第二十四回 死了一回
  那天柱子他们直到天已擦黑才回来,除了宾宾脑袋上让人砸了一冰鞋外,其余的人都没有吃什么大亏。回来之后大家仍就沉浸在不久前的肉搏之中,七嘴八舌的讨论得失。而卡卡则在回想白天在操场上遇到阿雪那时的情形,猜想阿雪会不会误会自己。同时柱子在那边不知跟谁喊道你管他咋想干啥啊?你该干啥就干啥呗。卡卡又想道阿雪本来就犹豫不定的,要因为这事我俩最终没在一起那就太没意思了。老猪的声音有点哑,但还在乱哄哄中听他喊道是你的,你就是推也推不掉,不是你的你再琢磨没用。卡卡返返复复回想阿雪当时的表情,想从中捕捉阿雪当时的心理。这时又不知道谁在那边来了一句道你也算是个爷们儿,脑瓜子扎便池里淹死得了。
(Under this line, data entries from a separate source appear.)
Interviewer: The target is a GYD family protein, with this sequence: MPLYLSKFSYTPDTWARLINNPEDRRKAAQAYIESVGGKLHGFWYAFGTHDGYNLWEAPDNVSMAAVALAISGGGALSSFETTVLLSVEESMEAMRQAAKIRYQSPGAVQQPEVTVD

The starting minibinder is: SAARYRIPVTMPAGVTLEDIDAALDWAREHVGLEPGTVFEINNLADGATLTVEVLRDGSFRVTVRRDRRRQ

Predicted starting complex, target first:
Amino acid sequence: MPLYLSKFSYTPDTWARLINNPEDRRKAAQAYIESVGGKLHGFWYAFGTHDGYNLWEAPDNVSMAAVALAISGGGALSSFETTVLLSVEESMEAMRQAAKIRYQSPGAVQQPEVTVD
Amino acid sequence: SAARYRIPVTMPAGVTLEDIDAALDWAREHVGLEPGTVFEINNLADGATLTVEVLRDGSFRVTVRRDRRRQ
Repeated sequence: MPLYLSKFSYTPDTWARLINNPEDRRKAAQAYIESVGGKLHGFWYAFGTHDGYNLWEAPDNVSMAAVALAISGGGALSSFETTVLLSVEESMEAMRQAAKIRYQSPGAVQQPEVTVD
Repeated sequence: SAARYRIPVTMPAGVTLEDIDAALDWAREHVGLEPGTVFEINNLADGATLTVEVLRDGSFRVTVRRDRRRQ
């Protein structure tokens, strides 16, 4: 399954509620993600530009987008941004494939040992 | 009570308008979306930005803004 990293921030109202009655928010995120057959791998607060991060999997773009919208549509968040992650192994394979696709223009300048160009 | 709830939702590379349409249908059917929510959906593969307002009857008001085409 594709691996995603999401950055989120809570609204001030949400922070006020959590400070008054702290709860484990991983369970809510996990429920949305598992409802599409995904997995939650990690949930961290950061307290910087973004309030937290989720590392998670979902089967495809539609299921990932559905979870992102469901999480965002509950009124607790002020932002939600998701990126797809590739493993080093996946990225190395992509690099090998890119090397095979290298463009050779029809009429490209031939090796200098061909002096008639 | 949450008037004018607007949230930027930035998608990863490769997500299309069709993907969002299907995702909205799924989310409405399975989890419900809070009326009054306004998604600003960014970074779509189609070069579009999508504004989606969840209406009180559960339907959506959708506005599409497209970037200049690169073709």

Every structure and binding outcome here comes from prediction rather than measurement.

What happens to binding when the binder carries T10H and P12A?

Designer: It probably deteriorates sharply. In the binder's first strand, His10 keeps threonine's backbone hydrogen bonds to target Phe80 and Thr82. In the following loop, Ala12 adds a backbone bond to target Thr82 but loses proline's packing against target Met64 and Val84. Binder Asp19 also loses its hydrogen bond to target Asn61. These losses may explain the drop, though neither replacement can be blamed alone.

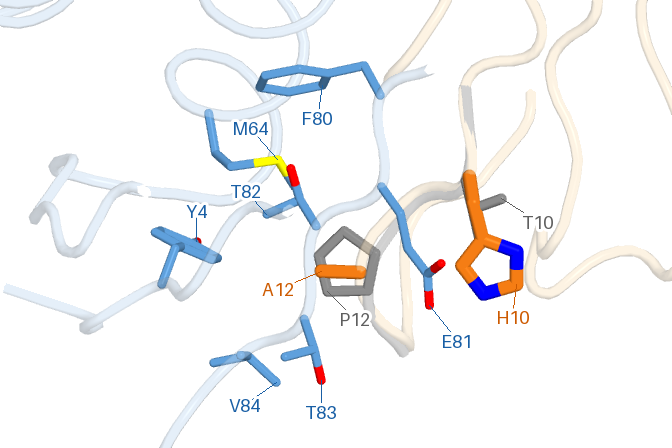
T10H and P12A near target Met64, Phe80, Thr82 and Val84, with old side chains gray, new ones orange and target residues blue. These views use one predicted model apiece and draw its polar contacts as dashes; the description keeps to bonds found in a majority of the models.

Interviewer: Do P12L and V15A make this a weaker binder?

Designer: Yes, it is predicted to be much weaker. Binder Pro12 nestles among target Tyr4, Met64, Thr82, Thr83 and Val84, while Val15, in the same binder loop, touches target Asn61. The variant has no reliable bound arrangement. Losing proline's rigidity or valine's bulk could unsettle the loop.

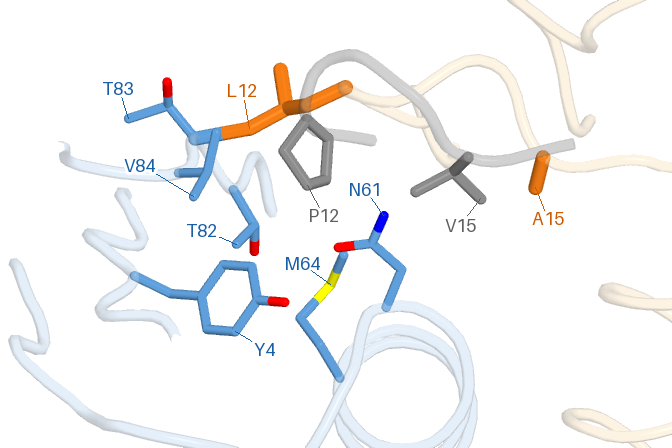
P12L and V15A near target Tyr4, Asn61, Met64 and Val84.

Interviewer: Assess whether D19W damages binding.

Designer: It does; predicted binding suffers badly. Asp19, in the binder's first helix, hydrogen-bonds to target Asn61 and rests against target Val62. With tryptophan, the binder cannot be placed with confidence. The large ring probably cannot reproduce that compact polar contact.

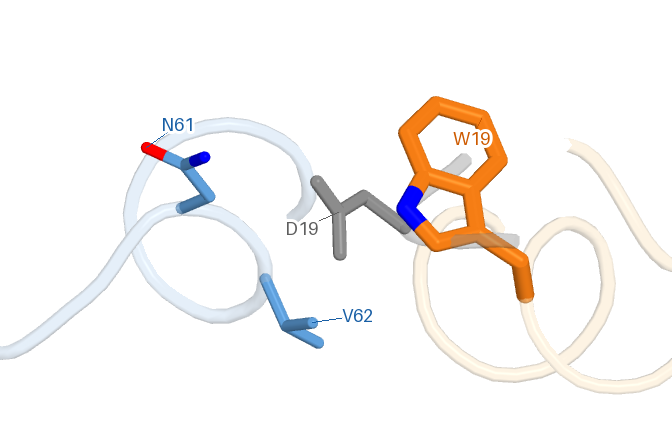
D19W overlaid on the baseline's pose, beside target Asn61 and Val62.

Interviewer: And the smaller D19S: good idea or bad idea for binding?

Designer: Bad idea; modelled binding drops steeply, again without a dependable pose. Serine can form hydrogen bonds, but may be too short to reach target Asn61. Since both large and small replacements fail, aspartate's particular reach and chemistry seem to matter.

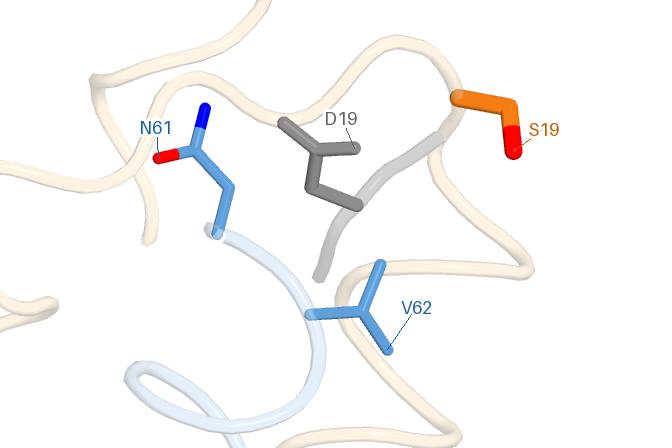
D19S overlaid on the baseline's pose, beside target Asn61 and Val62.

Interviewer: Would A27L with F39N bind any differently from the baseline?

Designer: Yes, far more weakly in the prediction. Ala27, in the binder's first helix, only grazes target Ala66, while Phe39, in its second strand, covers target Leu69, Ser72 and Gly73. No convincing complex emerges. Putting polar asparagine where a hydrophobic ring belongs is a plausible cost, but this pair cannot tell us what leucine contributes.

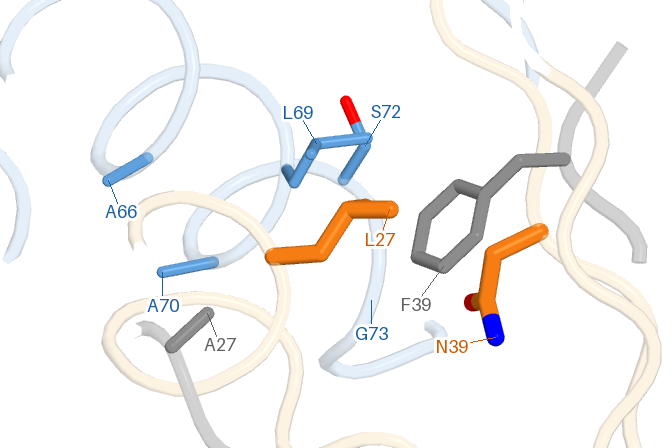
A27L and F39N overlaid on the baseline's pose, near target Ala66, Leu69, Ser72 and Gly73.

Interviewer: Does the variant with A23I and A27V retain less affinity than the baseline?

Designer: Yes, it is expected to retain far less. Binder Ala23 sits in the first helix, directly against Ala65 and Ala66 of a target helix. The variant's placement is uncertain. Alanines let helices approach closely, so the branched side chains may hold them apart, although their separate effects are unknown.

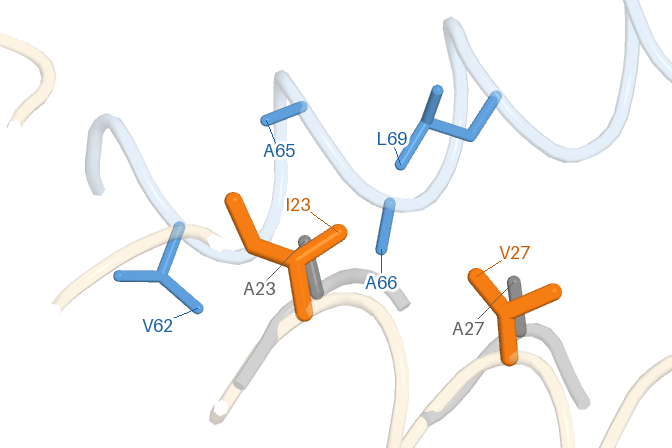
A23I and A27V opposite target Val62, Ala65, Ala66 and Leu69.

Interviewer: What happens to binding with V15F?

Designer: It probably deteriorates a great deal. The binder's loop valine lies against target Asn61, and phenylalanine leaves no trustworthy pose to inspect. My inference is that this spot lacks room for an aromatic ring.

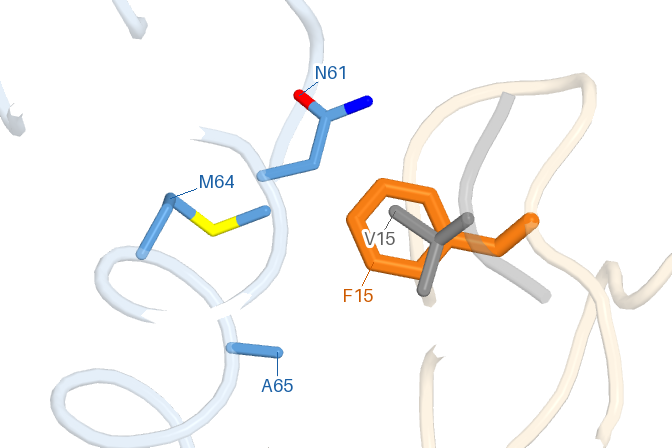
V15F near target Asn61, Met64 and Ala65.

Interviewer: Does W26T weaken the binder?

  这时一只手拍了卡卡一下,卡卡吓了一跳,回过神来一看是柱子。柱子问道你想啥呢?卡卡道我渴死了,给我来杯水。之后柱子他们几个竟说要出去喝点,让老猪拿大头。卡卡道我就不去了,要是大门锁了我就回不来了,我的脚越来越肿。柱子道没事,有两个人就把你抬回来了。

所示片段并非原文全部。